** Opening Task input block **

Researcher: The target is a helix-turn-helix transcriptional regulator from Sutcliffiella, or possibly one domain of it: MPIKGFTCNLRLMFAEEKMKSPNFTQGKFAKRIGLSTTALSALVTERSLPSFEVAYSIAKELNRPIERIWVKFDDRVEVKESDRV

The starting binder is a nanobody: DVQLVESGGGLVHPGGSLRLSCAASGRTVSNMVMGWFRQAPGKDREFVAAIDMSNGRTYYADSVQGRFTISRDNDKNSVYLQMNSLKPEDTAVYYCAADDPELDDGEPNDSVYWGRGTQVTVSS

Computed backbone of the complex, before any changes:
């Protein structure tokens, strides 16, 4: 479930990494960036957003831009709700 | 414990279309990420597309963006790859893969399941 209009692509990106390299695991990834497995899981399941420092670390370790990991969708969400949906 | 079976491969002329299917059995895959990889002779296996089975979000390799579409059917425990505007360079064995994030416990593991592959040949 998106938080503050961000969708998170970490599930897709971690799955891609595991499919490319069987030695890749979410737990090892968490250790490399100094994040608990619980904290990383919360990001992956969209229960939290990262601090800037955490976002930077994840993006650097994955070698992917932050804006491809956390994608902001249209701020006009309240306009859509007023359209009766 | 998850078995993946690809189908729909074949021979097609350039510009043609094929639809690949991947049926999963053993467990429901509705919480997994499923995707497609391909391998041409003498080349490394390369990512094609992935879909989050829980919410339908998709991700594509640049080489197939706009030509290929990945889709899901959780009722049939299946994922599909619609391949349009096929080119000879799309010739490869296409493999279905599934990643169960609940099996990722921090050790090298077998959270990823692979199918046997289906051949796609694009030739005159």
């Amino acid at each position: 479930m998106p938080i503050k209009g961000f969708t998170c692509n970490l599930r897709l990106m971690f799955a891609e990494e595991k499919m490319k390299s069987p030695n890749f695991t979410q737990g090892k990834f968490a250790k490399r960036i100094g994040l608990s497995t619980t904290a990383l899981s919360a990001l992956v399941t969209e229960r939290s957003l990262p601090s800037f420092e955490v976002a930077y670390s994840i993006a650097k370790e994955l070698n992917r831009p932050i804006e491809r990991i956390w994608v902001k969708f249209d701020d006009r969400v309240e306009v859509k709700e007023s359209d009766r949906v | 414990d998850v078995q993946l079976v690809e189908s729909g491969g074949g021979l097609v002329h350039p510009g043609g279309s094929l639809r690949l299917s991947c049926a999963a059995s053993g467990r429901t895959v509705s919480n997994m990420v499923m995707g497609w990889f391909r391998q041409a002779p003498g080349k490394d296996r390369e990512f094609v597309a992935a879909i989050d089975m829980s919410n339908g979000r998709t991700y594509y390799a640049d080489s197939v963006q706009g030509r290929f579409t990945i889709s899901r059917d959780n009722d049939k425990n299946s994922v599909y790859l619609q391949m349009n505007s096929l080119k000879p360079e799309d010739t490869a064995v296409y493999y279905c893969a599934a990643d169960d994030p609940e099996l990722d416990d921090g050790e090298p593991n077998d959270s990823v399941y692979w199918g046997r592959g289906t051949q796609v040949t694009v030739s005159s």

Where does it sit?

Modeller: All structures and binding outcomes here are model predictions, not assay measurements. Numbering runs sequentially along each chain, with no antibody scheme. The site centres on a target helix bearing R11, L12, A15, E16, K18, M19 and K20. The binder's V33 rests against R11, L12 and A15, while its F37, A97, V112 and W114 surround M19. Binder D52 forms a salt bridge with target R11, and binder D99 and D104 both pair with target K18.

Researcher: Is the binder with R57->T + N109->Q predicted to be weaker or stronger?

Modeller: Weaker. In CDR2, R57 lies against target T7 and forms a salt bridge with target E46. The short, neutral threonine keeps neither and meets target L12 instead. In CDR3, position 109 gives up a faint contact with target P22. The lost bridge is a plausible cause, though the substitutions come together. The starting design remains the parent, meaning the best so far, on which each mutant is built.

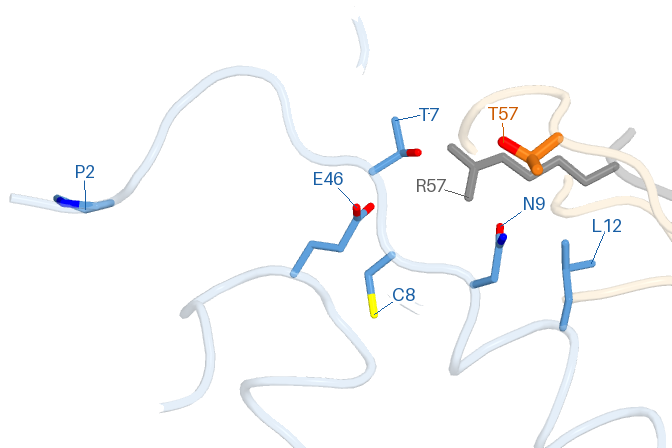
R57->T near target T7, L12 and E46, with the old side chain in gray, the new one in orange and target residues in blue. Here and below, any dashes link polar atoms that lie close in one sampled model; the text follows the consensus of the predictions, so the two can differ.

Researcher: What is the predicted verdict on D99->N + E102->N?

** Closing Task input block **

Work task | Only the number is wanted: how many lines in the entries above contain the string "predicted"?

Task result | 2